Holly Moeller, in an article on the 9th of February for The Tech (“Biodiversity misses the point”), argues that conservation practices are undermined by their focus of protecting biodiversity. Unfortunately, conservation is biodiversity conservation ­­— what else is there to conserve? She also argued that conservationists had to take into account the “bigger picture.” This is a false perception of conservation efforts. Conservationists do not simply “tally the genes” or count the number of species; instead they are constantly making complex decisions in order to best apply the limited resources that conservation projects control.

Factors considered include the evolutionary “uniqueness” of species, the age of their lineages, the level of threat, ecosystem function, and the cost-effectiveness of the project. This is why a deep-sea microbe is not necessarily as valuable as a “smiling dolphin.” For example, the relative conservation priority of species depends partly on their redundancy, or how easily their role in the ecosystem can be filled by alternative species. Bacteria typically have great redundancy, whereas dolphins may be more difficult to replace. This argument, of course, ignores the question whether these microbes are likely to be in need of our help anyway.

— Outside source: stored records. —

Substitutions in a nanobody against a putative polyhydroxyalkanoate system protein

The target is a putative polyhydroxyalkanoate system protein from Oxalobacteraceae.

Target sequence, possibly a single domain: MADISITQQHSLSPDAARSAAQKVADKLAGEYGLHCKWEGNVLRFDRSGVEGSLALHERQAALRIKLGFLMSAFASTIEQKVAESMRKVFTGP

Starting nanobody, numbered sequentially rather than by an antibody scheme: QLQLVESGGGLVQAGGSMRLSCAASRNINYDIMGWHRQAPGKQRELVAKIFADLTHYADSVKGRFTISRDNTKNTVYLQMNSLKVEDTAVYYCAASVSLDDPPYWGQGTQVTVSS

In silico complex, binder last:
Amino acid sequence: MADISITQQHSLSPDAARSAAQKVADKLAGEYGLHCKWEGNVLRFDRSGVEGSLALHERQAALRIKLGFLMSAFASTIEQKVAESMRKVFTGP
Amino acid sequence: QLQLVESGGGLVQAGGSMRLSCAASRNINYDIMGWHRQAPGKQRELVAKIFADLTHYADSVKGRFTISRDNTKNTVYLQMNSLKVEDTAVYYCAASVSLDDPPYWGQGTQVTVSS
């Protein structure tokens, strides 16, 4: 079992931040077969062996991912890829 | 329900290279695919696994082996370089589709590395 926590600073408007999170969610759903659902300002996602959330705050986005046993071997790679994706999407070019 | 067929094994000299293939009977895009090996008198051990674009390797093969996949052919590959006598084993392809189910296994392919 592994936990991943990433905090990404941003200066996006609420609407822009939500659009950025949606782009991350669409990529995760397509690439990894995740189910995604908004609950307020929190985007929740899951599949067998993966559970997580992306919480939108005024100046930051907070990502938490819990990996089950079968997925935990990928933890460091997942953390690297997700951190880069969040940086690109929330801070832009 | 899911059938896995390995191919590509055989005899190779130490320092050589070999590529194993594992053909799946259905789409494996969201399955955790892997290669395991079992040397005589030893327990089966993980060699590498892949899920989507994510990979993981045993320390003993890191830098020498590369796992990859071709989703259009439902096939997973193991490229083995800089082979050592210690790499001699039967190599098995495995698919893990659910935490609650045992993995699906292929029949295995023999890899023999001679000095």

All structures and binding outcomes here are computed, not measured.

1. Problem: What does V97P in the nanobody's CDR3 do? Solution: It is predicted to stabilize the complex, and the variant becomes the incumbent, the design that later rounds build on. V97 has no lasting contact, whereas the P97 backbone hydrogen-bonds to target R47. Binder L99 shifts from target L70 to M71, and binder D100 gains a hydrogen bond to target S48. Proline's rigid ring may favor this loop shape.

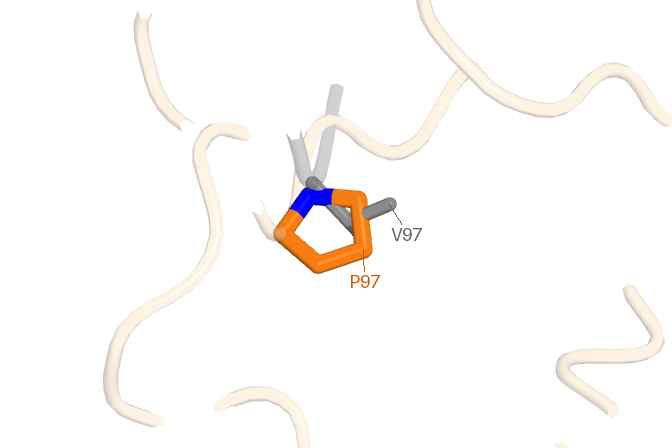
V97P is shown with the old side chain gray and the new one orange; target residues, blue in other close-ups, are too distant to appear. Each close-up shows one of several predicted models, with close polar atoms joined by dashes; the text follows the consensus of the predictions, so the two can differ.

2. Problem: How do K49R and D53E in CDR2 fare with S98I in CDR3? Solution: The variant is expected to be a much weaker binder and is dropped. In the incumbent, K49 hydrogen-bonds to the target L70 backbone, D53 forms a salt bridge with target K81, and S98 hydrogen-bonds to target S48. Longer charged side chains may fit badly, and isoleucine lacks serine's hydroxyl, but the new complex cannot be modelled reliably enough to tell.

In any case, for many people conservation itself is the “bigger picture.” Conservationists realize what Big Business seems to have forgotten: that all humans are fundamentally tied to their environment, that human welfare is dependent on the functioning of our surrounding ecosystems.

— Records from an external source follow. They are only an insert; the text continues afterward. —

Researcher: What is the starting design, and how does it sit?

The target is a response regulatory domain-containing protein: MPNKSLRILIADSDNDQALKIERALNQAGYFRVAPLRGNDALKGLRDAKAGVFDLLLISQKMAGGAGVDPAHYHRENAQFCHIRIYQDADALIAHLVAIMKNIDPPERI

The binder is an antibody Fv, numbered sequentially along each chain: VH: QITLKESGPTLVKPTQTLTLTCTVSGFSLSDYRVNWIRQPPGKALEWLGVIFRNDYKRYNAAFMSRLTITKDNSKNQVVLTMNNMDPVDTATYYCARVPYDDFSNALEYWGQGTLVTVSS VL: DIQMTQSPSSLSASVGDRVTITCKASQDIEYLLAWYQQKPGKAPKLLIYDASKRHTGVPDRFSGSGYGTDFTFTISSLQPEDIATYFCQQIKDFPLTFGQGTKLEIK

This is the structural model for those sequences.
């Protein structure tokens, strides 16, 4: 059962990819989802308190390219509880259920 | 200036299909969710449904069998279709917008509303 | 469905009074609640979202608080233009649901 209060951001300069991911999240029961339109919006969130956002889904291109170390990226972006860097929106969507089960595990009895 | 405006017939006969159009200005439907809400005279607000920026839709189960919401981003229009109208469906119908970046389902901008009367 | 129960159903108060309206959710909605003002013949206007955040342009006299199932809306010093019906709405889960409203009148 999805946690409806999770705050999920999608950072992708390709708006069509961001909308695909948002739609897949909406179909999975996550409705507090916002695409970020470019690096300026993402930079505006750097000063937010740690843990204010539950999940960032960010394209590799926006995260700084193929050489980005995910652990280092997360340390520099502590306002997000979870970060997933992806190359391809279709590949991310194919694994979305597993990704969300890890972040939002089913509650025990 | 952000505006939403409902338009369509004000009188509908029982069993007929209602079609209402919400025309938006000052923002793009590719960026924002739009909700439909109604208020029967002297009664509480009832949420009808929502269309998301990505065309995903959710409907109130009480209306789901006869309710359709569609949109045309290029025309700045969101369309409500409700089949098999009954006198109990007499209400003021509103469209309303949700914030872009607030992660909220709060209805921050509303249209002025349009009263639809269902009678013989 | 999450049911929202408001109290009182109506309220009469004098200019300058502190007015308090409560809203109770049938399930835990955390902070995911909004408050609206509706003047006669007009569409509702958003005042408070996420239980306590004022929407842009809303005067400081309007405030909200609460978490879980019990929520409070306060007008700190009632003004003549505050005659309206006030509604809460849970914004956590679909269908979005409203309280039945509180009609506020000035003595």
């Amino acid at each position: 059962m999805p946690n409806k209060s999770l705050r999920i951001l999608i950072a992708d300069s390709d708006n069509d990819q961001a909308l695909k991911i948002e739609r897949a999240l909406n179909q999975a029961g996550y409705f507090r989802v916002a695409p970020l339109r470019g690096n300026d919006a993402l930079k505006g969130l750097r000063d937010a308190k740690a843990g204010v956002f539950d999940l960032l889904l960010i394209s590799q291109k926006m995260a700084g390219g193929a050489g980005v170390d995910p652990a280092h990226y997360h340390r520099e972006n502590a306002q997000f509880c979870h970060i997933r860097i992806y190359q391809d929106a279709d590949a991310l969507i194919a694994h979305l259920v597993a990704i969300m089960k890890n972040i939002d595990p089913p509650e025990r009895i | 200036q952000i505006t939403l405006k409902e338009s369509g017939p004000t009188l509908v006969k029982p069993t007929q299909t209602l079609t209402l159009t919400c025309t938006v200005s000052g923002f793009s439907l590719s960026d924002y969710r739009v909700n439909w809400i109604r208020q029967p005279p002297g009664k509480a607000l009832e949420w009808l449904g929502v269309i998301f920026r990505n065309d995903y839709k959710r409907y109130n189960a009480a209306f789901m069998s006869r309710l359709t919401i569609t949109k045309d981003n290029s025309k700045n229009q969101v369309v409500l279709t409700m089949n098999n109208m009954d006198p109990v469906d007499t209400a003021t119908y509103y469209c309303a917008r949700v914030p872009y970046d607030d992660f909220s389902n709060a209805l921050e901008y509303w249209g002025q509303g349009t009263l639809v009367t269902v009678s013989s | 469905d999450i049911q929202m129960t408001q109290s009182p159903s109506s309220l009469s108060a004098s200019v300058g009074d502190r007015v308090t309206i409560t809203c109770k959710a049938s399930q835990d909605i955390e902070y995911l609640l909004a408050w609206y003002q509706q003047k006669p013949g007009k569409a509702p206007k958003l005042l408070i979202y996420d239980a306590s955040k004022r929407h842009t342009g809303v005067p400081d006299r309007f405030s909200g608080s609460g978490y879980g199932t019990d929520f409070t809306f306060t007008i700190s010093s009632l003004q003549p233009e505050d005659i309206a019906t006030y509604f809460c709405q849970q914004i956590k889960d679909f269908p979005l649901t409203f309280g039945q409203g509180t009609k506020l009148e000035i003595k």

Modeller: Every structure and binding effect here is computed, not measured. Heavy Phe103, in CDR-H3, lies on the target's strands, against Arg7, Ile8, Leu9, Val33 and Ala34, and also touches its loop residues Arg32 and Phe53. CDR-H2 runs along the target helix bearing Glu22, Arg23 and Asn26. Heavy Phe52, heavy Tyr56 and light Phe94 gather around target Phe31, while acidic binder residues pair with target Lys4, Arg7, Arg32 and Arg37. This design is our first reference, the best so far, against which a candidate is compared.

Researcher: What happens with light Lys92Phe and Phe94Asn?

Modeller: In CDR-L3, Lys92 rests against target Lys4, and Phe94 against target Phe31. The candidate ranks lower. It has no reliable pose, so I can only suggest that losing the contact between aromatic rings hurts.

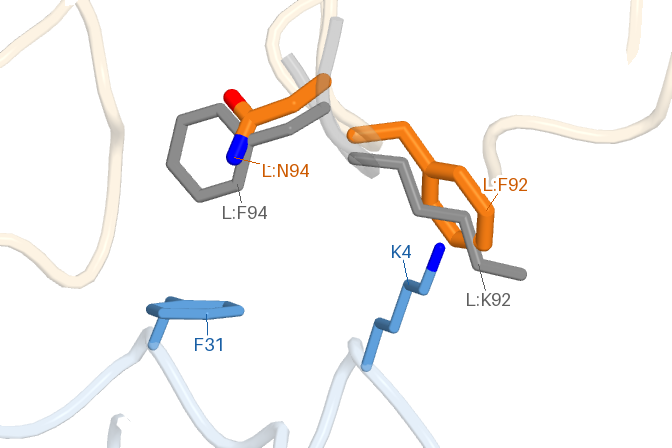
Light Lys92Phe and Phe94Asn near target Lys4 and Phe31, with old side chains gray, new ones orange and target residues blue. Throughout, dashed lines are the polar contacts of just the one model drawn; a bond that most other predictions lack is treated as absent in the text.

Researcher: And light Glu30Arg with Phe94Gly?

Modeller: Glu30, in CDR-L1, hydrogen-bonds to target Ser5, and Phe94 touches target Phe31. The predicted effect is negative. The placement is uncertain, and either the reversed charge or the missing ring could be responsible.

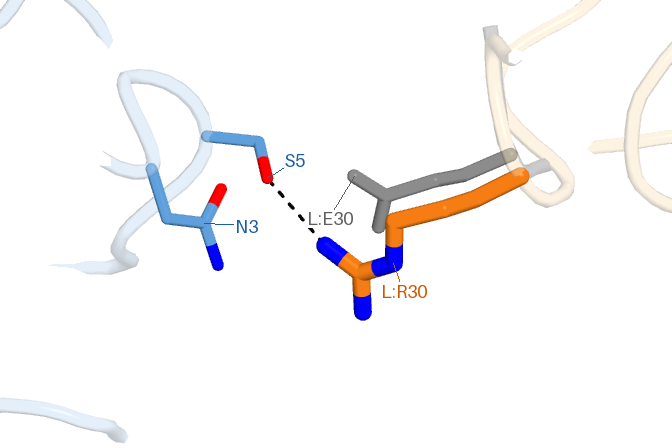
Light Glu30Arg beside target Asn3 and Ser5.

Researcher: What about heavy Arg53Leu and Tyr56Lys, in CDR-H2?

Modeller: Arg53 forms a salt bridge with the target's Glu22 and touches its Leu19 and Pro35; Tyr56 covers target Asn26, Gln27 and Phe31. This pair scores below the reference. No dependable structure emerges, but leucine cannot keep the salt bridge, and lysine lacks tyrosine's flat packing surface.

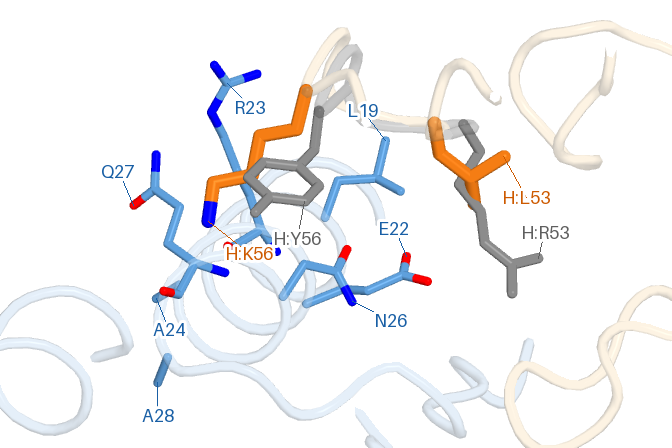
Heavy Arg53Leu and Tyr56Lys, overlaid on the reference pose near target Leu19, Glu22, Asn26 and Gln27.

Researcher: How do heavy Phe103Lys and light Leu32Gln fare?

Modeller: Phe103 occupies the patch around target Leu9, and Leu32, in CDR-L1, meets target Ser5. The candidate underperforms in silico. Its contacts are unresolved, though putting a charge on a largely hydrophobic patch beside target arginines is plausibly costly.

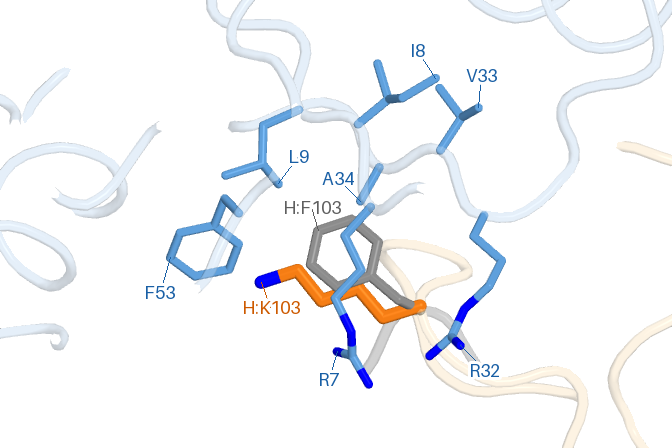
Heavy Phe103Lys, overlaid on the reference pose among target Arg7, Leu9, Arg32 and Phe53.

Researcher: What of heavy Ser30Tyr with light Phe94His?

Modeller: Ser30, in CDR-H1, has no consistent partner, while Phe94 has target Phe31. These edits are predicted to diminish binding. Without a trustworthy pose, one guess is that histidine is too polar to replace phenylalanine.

The value of biodiversity has long been debated but many now believe that should we protect it not only for aesthetic or moral reasons, but also for economic ones. Ecosystem services are the plethora of functions benefiting humanity that nature carries out for free, including providing clean water, storing and recycling our wastes, and removing carbon dioxide from the atmosphere. Global ecosystem services have been calculated at around $33 trillion, equal to more than half of total global economic output. Research has now shown that the efficiency of an ecosystem’s services is related to how much biodiversity is preserved, or how intact the ecosystem is. All of which makes biodiversity of critical importance. If you care about economics, then you care about biodiversity, because ecosystems without biological diversity stop acting like ecosystems.

So, 2010 is the official Year of Biodiversity. Yes, it’s essentially a worthless title, and as 30 percent of all mammals, birds and amphibians threatened with extinction this century, it seems 2010 will probably matter as little to biodiversity as The Year of Einstein (2005) mattered to Einstein. On the other hand, if it raises awareness of a crucial, invisible crisis, we should applaud that — not question it.